**Try it:** Count the lines of the data that have the word "MAVAFVRDIPGVAPEVYDAIVAQMGLDEEPPVGLIVHAAGSFGENTWREIEVWDSREAWETFYRDRIVPAVVRVLVESVLDGPPPPEPEYMDVHDLIQ", then report the number without anything else.

Records contained in a dataset:
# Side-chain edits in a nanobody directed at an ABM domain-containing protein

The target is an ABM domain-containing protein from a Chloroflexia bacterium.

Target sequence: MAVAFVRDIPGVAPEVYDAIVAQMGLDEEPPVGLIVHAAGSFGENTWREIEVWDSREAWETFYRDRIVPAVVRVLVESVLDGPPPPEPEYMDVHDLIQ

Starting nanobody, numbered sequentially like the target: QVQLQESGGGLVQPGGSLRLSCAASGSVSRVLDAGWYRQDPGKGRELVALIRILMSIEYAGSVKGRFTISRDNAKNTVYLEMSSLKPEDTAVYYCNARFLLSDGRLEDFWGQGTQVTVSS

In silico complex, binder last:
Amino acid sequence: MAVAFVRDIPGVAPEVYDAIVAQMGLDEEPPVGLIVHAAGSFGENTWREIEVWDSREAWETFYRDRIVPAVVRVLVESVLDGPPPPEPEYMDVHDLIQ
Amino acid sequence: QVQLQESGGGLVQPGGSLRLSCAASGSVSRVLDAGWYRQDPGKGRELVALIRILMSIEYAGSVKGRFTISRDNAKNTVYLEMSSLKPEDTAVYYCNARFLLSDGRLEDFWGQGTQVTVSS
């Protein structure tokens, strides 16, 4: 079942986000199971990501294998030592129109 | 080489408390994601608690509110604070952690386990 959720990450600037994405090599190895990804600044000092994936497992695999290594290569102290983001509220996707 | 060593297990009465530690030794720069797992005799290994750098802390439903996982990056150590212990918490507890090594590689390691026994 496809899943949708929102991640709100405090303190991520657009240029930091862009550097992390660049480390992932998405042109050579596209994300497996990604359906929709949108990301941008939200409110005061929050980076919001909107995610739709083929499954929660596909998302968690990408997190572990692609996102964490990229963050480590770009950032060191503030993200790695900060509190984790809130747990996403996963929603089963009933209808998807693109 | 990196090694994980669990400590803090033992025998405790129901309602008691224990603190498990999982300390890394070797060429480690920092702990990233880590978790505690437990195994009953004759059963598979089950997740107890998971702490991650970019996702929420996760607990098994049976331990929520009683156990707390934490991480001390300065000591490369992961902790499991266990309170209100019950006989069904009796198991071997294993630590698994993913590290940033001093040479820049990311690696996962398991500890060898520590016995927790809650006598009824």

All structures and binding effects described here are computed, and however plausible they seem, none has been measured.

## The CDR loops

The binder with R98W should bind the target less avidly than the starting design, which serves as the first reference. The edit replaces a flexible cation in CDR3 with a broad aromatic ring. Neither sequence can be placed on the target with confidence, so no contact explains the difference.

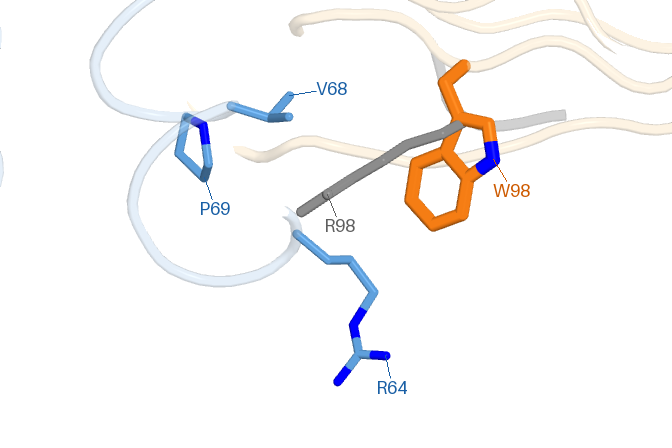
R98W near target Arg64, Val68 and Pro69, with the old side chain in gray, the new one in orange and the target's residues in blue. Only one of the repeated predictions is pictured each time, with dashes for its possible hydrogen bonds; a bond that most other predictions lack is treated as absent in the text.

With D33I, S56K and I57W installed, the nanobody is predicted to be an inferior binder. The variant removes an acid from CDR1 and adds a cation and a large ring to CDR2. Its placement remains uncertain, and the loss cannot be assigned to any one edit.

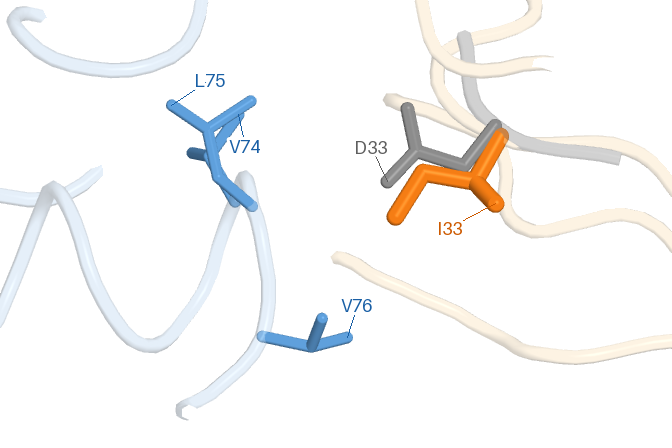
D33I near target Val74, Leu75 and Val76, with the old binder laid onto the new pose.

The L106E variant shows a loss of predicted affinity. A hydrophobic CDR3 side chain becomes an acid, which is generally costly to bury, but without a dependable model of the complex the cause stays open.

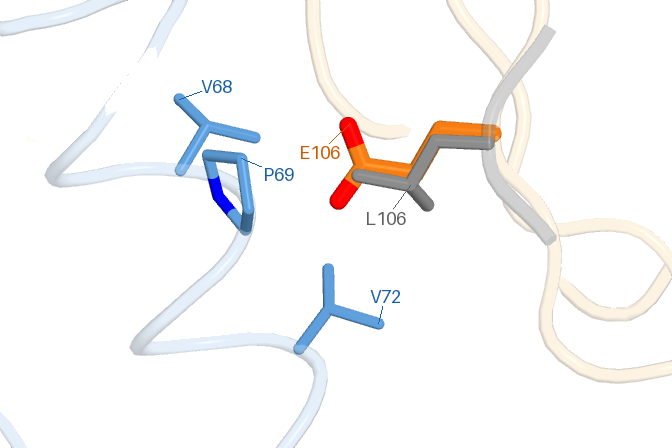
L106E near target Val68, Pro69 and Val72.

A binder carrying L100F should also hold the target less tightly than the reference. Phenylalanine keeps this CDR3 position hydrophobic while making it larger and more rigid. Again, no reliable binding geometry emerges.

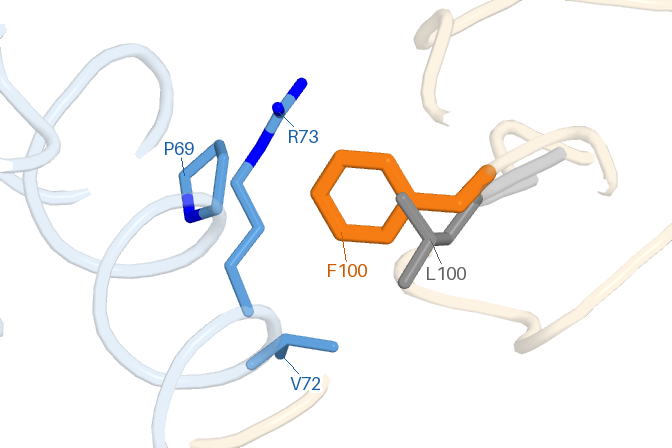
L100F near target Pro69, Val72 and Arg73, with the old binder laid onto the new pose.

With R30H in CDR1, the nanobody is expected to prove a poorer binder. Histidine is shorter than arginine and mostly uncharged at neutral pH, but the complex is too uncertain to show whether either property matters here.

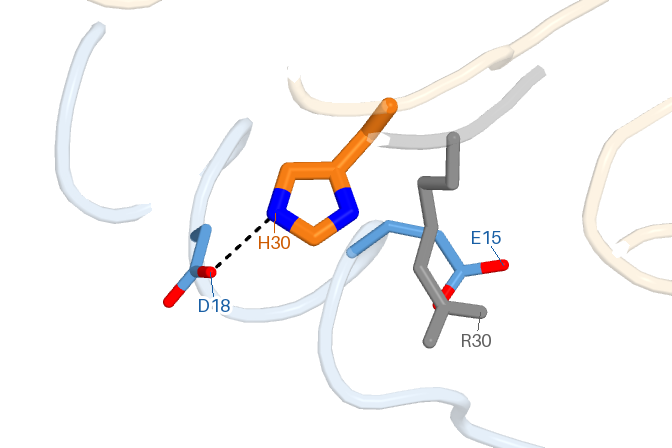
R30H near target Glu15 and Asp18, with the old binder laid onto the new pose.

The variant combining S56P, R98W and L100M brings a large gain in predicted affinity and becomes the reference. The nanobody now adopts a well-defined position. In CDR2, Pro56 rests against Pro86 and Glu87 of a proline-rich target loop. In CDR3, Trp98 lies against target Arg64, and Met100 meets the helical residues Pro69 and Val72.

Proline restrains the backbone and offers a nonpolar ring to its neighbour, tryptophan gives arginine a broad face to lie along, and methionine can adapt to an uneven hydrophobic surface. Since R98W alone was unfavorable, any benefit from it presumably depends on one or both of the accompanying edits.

**Your solution:** 2